L'ischémie aiguë des membres inférieurs est une urgence diagnostique et thérapeutique majeure car si une revascularisation n'est pas réalisée dans les heures qui suivent, elle expose à l'amputation ou au décès du patient.

Le patient doit être dirigé au plus vite vers un centre spécialisé où une prise en charge adaptée chirurgicale et/ou endovasculaire pourra lui être proposée. Les étiologies principales sont l'occlusion artérielle par embole sur artère « saine » le plus souvent, ou l'aggravation brutale d'une artériopathie chronique avec thrombose aiguë, et plus rarement une lésion traumatique artérielle.

Stratégie d'exploration en imagerie

Diagnostic

Il repose sur l'artériographie. Réalisée en urgence, elle permet de localiser le niveau du ou des occlusions artérielles et de préciser l'état artériel sous-jacent : artères normales en cas d'origine embolique le plus souvent, ou artères pathologiques avec lésions athéromateuses en cas d'occlusion aiguë au cours d'une artériopathie chronique.

Elle peut constituer le premier temps du traitement endovasculaire par thrombo-aspiration et/ou fibrinolyse in situ (en l'absence de contre-indications à la fibrinolyse liées au risque hémorragique général). La présence d'une embolie sur artères saines doit faire rechercher une pathologie emboligène, notamment cardiaque.

L'écho-Doppler et l'angio-IRM sont souvent techniquement difficiles du fait de l'intensité des douleurs.

L'angioscanner de l'aorte et des membres inférieurs peut également être réalisé si le traitement envisagé est chirurgical

Radiologie interventionnelle

La thrombo-aspiration consiste à retirer le thrombus, s'il est localisé, en l'aspirant dans un cathéter.

La fibrinolyse in situ, si les lésions sont distales au niveau des artères de jambe ou étendues, consiste à placer un fin cathéter dans le thrombus et distiller un agent fibrinolytique qui permet de lyser en quelques heures les thrombi. Cette technique peut être réalisée s'il n'existe pas de contre-indication à la fibrinolyse : âge supérieur à 80 ans, intervention chirurgicale récente, accident vasculaire cérébral récent, traumatisme sévère récent, hémorragie sévère, ulcère digestif avec saignement récent, HTA non contrôlée.
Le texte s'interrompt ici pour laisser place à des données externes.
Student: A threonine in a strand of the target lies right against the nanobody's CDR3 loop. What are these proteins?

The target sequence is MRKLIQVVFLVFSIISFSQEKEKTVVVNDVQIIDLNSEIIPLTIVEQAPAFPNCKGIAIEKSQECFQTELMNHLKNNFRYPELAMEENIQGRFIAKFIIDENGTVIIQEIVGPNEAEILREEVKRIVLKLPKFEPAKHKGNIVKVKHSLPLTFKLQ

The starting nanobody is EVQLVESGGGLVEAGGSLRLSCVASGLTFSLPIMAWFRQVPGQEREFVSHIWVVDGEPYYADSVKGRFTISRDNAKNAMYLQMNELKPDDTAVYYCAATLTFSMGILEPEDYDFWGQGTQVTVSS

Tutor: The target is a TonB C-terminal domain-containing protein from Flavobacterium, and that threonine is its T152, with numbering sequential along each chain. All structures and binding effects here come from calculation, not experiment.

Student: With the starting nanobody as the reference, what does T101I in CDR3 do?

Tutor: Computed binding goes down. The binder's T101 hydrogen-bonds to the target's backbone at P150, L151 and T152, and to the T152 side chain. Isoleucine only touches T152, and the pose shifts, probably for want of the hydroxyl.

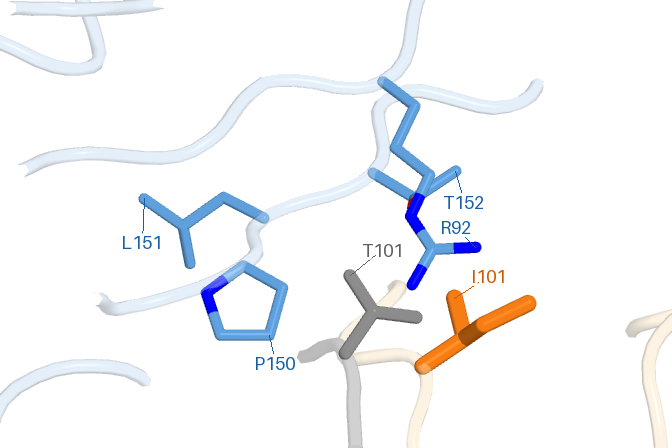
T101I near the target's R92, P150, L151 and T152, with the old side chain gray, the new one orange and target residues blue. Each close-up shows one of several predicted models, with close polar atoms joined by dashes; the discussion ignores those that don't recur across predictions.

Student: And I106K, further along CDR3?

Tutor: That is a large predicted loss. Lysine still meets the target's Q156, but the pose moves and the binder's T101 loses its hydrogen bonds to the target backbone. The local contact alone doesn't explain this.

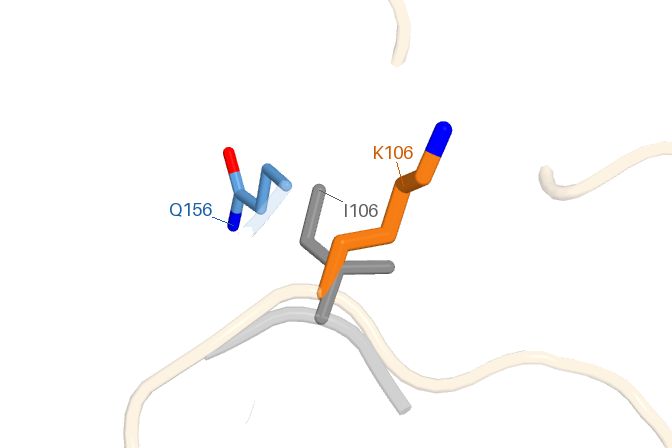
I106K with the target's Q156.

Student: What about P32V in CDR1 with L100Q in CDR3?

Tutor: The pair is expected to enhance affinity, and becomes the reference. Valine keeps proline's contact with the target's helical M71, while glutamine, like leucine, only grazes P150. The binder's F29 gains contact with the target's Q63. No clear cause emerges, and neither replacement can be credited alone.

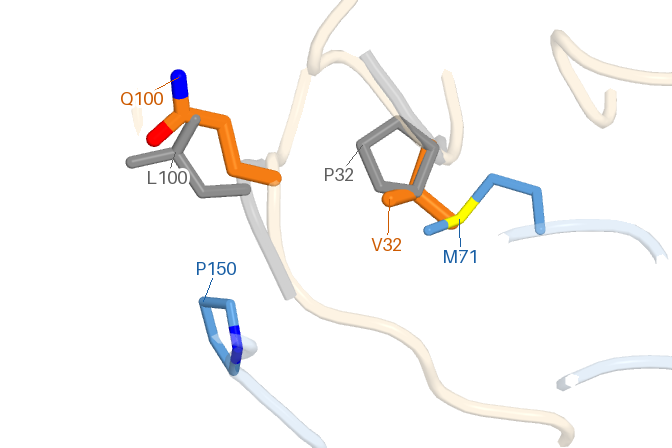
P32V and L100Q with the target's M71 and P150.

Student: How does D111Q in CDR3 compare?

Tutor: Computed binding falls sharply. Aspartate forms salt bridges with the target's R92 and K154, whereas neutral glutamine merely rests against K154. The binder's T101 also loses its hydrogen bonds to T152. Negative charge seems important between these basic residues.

Une fois la reperméabilisation obtenue, s'il s'agit d'une décompensation aiguë d'une artériopathie chronique, une angioplastie avec dilatation et mise en place d'une endoprothèse, si nécessaire, peut être entreprise au cours du même geste.

Sémiologie

En artériographie, un embole apparaît sous la forme :

soit d'un arrêt brutal cupuliforme sans opacification en aval, lorsque l'occlusion est complète ;

soit d'une image lacunaire rubanée lorsque l'occlusion est incomplète (fig.5).

Points clés et synthèse


*Sémiologie radiologique : arrêt cupuliforme en cas d'embolie.
  • L'artériographie est l'examen de référence préthérapeutique.
  • L'artériographie permet de combiner le diagnostic et le traitement endovasculaire de revascularisation en urgence.



Fig. 5 Artériographie des membres inférieurs dans un contexte d'ischémie aiguë de la jambe droite. On met en évidence une image lacunaire rubanée, à sommet arrondi, en rapport avec un caillot (embolie) étendu de l'artère poplitée au trépied jambier.